Китаец молчал, продолжая разглядывать дохлые мозги Троих. А мне между тем подсказка приехала, думаю, даже знаю откуда – из руки, в которой спряталось уже и не знаю что – моя «Бритва», или меч Савельева, в котором разместилась целая куча ками, убитых этим мечом, или какая-то их помесь. Но историю Древнего Востока ками знали досконально, и если раньше их голосов не было слышно, сейчас мне словно кто-то хором подсказывал нужную информацию, о которой я раньше и не подозревал.
– Чжанцин, – медленно проговорил я, – это второе имя Сунь-цзы, великого китайского воина и стратега, жившего в шестом веке до нашей эры и написавшего бессмертный трактат «Искусство войны». Как я понимаю, это имя у вас не случайно?
Чжанцин усмехнулся.
– А ты, я смотрю, завоевал уважение своих ками.

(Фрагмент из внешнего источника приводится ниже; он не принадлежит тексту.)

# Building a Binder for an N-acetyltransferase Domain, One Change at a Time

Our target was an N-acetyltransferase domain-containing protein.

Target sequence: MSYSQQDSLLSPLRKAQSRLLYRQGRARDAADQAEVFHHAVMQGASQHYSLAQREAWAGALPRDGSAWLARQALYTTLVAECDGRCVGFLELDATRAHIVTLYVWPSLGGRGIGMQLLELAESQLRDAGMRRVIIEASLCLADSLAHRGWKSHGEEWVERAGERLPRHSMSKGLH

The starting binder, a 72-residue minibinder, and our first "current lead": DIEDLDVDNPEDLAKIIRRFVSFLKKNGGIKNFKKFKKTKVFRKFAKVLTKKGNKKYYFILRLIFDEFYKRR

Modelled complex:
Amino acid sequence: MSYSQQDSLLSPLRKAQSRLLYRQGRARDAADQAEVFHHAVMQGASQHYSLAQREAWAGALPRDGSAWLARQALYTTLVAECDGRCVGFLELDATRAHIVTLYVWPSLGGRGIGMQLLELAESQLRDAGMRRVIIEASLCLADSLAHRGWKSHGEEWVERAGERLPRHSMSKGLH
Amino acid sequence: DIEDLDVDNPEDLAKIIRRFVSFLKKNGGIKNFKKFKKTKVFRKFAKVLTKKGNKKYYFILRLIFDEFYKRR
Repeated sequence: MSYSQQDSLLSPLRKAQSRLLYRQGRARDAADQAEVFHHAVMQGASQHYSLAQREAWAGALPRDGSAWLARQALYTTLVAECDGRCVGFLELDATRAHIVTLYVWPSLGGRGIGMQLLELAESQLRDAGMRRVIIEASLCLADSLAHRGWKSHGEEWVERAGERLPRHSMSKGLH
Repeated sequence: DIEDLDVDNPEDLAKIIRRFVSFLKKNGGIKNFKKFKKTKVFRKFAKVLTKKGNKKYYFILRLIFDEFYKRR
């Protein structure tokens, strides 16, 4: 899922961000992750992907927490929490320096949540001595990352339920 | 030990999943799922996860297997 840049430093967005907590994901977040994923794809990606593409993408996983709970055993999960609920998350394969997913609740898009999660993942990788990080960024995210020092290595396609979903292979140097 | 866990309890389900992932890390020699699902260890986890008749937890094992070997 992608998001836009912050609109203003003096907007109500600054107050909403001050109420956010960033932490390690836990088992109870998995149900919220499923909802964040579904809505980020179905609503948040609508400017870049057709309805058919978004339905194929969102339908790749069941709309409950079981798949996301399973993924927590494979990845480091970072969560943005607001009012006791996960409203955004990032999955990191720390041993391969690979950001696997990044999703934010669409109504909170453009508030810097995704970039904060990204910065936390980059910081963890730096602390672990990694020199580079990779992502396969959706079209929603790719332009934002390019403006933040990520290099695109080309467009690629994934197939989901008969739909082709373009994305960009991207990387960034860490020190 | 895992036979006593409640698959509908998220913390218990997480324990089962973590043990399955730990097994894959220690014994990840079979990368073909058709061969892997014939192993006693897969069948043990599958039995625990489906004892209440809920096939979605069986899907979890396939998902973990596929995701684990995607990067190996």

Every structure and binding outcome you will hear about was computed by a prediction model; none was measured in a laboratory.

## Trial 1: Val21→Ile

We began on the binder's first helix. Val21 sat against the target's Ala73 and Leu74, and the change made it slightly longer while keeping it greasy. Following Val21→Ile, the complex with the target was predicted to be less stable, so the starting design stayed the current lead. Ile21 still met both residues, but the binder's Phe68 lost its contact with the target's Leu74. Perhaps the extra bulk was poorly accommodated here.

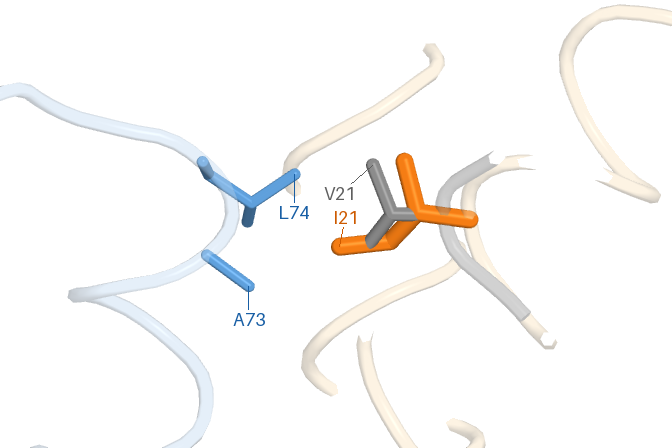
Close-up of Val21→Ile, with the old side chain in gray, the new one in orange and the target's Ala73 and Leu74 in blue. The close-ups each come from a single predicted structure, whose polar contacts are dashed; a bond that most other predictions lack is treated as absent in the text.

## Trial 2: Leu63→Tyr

Знакомое чувство. Теперь ты словно знаешь то, чего не знал раньше.
Я молчал. По китайским правилам хорошего тона, если ты не получил ответа на свой вопрос, значит, собеседник тебя не уважает. Потому лучше избавиться от такого собеседника. Например, убить. Хотя можно и уйти, но это будет недостойно воина.
– Вижу, что тебе напомнили о древнем кодексе чести «останавливающих копья», который намного позже японские самураи назвали «Бусидо», – кивнул Чжанцин. – Что ж, не спеши принимать очевидное решение, я отвечу. Ты имеешь право знать, так как уже стал одним из нас. Тысячелетиями мы храним Равновесие. Иногда делаем это в своем мире, но чаще приходится перемещаться – как из одной вселенной в другую, так и по линии времени. И неважно, как называют нас – перехожие, меченосцы или как-то еще. И неважно, как называются организации, созданные, чтобы помогать нам, – совет координаторов, клан Сагара или Комитет по предотвращению критических ситуаций. Главное, что мы делаем общее дело, храня Розу Миров от нечисти, которая давно бы ее разрушила, если б не было нас.